Utah-based Omniture said the deal should be completed before the end of the first quarter. In addition to spending up to $51.5 million to acquire the privately held, London-based Touch Clarity, Omniture will spend about $8.5 million for assumed vested stock options, the company said.
The deal should help Omniture’s customers automate their site personalization efforts. Touch Clarity uses real-time predictive modeling, data mining and machine learning to track online customer actions, enabling sites to provide content and offers targeted to their demonstrated proclivities.
“What the whole [behavioral targeting] market is designed to do is market to people based on their buying behaviors from previous purchases,” said Omniture spokesman Blake Stowell. “If they go to a Web site they’ve purchased from before, products like Touch Clarity will present certain products to them when they first sign-in to the site.”
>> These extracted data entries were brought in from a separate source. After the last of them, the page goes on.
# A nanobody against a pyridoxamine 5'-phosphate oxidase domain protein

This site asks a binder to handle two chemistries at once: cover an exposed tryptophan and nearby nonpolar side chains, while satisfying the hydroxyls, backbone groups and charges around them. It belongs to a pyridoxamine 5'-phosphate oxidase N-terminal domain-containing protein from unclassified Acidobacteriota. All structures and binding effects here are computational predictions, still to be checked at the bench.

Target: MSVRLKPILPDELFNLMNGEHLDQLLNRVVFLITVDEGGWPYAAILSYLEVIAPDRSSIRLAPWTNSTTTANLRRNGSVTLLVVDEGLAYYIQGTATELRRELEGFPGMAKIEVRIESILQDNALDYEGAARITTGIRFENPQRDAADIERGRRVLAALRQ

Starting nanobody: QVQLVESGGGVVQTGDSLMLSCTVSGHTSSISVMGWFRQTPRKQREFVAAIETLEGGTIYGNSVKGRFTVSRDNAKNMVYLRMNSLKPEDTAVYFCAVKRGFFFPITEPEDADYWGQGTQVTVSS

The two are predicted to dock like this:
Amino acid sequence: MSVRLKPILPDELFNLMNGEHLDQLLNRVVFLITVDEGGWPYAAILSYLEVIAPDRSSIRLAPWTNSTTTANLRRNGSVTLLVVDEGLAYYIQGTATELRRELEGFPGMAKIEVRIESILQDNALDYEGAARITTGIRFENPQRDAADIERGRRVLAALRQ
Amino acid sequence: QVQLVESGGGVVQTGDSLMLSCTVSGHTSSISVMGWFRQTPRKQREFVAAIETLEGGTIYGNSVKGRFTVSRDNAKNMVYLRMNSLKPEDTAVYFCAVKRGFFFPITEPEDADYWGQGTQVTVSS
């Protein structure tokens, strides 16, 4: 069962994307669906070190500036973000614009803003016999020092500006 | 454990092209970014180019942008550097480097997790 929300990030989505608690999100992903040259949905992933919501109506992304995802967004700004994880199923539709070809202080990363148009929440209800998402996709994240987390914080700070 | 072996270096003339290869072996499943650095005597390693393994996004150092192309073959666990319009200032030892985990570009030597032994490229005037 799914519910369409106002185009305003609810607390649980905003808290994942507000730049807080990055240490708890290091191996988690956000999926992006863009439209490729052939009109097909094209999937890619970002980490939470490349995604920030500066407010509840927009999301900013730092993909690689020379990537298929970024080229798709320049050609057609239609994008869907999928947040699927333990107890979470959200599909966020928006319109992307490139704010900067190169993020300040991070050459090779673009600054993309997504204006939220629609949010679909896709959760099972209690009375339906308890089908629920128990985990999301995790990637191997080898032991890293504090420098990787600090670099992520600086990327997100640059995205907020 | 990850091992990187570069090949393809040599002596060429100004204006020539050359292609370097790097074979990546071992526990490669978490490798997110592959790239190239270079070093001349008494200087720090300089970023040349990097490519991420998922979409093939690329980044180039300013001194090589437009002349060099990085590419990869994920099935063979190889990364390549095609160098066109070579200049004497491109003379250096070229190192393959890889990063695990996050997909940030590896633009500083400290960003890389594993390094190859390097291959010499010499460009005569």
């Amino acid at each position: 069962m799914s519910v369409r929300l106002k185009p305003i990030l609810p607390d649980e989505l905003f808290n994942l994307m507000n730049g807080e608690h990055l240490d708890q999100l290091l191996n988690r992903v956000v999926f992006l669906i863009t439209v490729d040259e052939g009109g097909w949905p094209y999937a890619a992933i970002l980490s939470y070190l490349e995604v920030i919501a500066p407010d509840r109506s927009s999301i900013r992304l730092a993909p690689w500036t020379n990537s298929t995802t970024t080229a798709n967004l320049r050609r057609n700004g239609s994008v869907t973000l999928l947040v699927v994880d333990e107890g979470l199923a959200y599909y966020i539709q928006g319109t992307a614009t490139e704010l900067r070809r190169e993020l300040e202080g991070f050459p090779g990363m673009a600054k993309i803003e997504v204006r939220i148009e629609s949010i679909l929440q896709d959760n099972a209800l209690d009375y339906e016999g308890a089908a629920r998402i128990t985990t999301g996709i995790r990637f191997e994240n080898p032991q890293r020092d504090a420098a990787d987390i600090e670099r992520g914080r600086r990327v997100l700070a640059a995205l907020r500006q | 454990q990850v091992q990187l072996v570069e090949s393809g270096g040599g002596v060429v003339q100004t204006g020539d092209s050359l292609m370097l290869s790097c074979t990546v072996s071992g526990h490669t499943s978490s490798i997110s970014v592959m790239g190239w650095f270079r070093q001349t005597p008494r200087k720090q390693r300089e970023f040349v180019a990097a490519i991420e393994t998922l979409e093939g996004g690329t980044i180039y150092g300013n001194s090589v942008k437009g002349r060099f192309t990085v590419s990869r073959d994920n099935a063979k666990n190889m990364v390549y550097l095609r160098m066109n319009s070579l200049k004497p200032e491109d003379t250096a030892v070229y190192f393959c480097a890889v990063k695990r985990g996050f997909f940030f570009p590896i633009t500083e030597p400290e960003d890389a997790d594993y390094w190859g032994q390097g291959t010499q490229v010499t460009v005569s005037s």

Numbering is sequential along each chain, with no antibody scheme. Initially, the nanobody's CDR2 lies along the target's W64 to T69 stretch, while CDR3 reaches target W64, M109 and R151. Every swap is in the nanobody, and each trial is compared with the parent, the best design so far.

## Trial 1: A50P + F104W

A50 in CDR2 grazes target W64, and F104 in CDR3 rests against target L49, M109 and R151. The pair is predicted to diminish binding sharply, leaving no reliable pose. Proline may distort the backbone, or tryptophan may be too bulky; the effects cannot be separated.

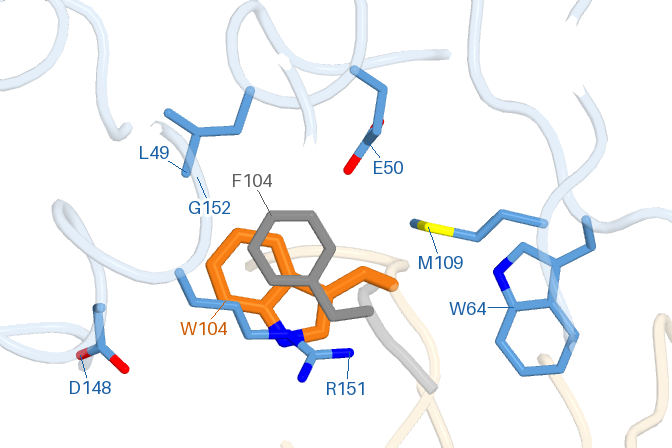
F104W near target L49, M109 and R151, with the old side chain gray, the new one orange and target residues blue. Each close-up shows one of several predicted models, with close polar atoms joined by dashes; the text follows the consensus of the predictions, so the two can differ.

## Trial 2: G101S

Omniture co-founder and CEO Josh James said in a statement that most customers today optimize their online offers using Web analytics data, a process “executed primarily by human interaction — a limiting factor.” By combining Touch Clarity’s technology with that of Omniture, the company can now offer “online business optimization that delivers automated revenue and profit uplift.”
Touch Clarity brings to the table some major clients, including AOL, British Telecom, Lloyds TSB, Barclays and Alliance Leicester, which Omniture has hopes of cross-selling on its other products.
The deal will add more than 50 employees to Omniture’s ranks, including 25 product engineering specialists. Most of the newcomers will continue working in London.
Touch Clarity CEO Tim Brown said in a statement the acquisition makes sense because many companies already buy online business optimization services from both Omniture and Touch Clarity. “These technologies are highly complementary and are typically purchased by the same buyer,” he said. “In fact, one of our key sales criteria has been whether a company is using a top tier Web analytics provider because the two technologies are required to realize true automation.”
Stowell said merging the different-but-complementary expertise of Omniture and Touch Clarity “will make for a pretty nice combination” that blends Omniture’s ability to analyze Web site activity with Touch Clarity’s ability to analyze Web user preferences.